- TASK TO CARRY OUT -
The lines to extract run from the first line of the entries through the line that contains "structure tokens, strides"; reproduce exactly those lines and no others.

- DATA TO EXAMINE -

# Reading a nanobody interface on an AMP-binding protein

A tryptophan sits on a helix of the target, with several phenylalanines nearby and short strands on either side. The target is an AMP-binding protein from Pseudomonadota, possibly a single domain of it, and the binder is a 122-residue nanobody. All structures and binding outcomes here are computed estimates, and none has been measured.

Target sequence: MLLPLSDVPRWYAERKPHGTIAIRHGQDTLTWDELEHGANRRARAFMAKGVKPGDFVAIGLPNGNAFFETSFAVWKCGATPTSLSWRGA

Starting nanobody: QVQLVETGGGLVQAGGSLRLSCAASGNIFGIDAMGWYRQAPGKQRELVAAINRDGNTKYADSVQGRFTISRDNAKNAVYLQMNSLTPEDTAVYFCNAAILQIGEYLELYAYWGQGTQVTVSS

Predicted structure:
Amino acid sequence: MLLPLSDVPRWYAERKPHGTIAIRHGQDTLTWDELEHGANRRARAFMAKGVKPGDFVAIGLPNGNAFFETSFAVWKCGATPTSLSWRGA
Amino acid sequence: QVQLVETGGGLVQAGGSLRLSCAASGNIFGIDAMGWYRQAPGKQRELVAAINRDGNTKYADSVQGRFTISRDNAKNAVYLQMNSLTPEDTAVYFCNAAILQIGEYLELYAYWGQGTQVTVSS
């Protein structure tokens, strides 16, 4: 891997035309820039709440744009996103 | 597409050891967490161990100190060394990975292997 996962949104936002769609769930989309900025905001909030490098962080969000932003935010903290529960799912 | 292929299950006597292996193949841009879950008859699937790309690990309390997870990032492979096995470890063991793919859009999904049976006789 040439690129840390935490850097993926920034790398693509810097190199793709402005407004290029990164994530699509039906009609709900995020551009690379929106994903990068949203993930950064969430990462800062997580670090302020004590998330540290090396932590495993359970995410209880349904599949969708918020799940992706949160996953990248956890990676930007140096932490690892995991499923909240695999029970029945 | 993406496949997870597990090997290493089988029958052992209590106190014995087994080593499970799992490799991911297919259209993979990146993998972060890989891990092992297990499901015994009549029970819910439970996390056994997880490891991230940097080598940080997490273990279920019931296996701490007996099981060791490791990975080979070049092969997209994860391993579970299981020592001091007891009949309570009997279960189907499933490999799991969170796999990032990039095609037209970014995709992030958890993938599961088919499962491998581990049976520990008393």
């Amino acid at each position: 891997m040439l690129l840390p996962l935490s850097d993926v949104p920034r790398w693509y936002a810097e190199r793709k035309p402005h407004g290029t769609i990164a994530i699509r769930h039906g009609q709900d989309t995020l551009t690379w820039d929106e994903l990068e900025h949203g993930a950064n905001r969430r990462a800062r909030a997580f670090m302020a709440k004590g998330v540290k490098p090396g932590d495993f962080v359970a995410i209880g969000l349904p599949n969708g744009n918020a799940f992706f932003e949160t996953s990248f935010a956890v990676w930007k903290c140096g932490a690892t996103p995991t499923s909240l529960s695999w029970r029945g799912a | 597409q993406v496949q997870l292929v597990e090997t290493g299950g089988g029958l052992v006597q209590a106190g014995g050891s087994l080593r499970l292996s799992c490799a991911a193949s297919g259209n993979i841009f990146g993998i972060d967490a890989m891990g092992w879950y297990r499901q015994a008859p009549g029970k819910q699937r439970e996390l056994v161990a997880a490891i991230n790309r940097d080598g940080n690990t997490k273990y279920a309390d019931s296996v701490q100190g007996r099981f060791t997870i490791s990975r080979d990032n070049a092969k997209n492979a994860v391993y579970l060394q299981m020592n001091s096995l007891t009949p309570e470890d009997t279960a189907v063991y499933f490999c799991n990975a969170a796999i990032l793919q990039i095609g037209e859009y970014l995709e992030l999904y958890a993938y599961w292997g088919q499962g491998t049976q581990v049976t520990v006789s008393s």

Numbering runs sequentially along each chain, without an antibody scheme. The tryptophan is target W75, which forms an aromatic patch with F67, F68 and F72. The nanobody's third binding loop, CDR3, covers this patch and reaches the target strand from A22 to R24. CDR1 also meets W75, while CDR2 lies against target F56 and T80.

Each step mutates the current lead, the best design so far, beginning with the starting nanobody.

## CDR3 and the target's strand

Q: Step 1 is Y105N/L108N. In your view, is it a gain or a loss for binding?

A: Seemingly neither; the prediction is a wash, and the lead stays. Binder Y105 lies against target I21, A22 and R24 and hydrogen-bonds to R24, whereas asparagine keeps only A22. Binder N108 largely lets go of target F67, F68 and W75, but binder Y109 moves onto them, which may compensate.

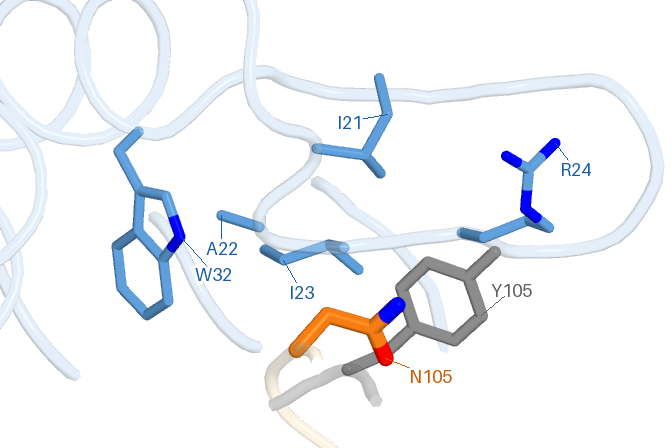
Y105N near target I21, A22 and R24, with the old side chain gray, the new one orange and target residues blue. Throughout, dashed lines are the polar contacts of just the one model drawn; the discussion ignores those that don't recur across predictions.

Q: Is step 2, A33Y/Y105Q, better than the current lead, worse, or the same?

- RESPONSE TO THE EXERCISE -
# Reading a nanobody interface on an AMP-binding protein

A tryptophan sits on a helix of the target, with several phenylalanines nearby and short strands on either side. The target is an AMP-binding protein from Pseudomonadota, possibly a single domain of it, and the binder is a 122-residue nanobody. All structures and binding outcomes here are computed estimates, and none has been measured.

Target sequence: MLLPLSDVPRWYAERKPHGTIAIRHGQDTLTWDELEHGANRRARAFMAKGVKPGDFVAIGLPNGNAFFETSFAVWKCGATPTSLSWRGA

Starting nanobody: QVQLVETGGGLVQAGGSLRLSCAASGNIFGIDAMGWYRQAPGKQRELVAAINRDGNTKYADSVQGRFTISRDNAKNAVYLQMNSLTPEDTAVYFCNAAILQIGEYLELYAYWGQGTQVTVSS

Predicted structure:
Amino acid sequence: MLLPLSDVPRWYAERKPHGTIAIRHGQDTLTWDELEHGANRRARAFMAKGVKPGDFVAIGLPNGNAFFETSFAVWKCGATPTSLSWRGA
Amino acid sequence: QVQLVETGGGLVQAGGSLRLSCAASGNIFGIDAMGWYRQAPGKQRELVAAINRDGNTKYADSVQGRFTISRDNAKNAVYLQMNSLTPEDTAVYFCNAAILQIGEYLELYAYWGQGTQVTVSS
């Protein structure tokens, strides 16, 4: 891997035309820039709440744009996103 | 597409050891967490161990100190060394990975292997 996962949104936002769609769930989309900025905001909030490098962080969000932003935010903290529960799912 | 292929299950006597292996193949841009879950008859699937790309690990309390997870990032492979096995470890063991793919859009999904049976006789 040439690129840390935490850097993926920034790398693509810097190199793709402005407004290029990164994530699509039906009609709900995020551009690379929106994903990068949203993930950064969430990462800062997580670090302020004590998330540290090396932590495993359970995410209880349904599949969708918020799940992706949160996953990248956890990676930007140096932490690892995991499923909240695999029970029945 | 993406496949997870597990090997290493089988029958052992209590106190014995087994080593499970799992490799991911297919259209993979990146993998972060890989891990092992297990499901015994009549029970819910439970996390056994997880490891991230940097080598940080997490273990279920019931296996701490007996099981060791490791990975080979070049092969997209994860391993579970299981020592001091007891009949309570009997279960189907499933490999799991969170796999990032990039095609037209970014995709992030958890993938599961088919499962491998581990049976520990008393």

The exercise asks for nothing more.